→ **What is expected**:
Wherever "binding" occurs in the entries, copy the line that holds it.

─── Extracted records

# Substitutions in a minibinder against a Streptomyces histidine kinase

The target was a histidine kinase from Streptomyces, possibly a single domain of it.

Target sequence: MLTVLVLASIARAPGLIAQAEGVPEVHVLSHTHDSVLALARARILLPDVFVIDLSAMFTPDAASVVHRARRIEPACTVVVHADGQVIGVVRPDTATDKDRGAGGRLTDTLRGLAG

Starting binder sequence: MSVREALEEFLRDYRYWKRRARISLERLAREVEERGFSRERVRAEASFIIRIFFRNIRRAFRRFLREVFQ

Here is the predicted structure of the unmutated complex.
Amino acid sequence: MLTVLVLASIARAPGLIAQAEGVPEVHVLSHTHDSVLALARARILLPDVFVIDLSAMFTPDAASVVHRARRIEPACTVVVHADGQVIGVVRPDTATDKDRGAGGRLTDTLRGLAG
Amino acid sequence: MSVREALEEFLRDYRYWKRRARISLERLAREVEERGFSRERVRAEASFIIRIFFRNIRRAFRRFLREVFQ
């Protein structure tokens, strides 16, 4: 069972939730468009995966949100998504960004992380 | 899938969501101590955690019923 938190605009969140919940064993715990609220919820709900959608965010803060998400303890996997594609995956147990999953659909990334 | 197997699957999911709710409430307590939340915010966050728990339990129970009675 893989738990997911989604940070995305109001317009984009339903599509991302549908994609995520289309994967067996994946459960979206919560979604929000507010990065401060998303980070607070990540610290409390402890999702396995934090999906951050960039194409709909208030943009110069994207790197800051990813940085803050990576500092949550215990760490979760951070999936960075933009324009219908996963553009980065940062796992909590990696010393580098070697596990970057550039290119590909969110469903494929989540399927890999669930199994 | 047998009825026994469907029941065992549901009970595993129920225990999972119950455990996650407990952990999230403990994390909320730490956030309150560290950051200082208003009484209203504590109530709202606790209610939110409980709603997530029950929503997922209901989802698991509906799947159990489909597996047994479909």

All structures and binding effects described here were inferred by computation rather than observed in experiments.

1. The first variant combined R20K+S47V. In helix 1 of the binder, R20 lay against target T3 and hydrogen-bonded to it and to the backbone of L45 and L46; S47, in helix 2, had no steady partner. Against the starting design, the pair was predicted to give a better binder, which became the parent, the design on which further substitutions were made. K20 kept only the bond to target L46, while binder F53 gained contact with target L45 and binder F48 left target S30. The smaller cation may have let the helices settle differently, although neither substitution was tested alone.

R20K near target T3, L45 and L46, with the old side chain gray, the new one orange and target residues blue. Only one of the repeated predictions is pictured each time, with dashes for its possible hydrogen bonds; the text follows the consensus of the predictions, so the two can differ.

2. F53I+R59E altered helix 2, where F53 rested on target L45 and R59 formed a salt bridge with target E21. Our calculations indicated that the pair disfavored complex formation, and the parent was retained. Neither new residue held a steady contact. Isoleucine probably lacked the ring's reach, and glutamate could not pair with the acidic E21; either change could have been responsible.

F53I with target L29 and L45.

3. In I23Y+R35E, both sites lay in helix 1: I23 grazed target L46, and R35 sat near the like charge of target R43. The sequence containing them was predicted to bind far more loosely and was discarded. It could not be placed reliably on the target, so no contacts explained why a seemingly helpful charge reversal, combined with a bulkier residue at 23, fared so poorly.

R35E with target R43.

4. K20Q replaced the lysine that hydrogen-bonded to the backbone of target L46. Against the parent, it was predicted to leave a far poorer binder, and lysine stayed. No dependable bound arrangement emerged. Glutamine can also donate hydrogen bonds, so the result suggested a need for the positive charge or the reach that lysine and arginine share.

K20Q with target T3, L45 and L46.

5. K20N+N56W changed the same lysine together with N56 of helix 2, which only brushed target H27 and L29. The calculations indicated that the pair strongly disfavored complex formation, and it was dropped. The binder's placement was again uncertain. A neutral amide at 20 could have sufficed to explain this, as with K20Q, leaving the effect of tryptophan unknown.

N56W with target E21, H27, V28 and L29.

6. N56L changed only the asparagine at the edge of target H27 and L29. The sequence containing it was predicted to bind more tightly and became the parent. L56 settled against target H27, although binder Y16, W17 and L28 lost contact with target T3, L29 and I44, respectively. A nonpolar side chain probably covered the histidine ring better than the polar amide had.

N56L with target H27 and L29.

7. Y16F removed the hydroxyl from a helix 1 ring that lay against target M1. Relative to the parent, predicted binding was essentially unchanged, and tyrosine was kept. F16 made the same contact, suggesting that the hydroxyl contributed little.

──────

→ **Answer to this problem**:
All structures and binding effects described here were inferred by computation rather than observed in experiments.
7. Y16F removed the hydroxyl from a helix 1 ring that lay against target M1. Relative to the parent, predicted binding was essentially unchanged, and tyrosine was kept. F16 made the same contact, suggesting that the hydroxyl contributed little.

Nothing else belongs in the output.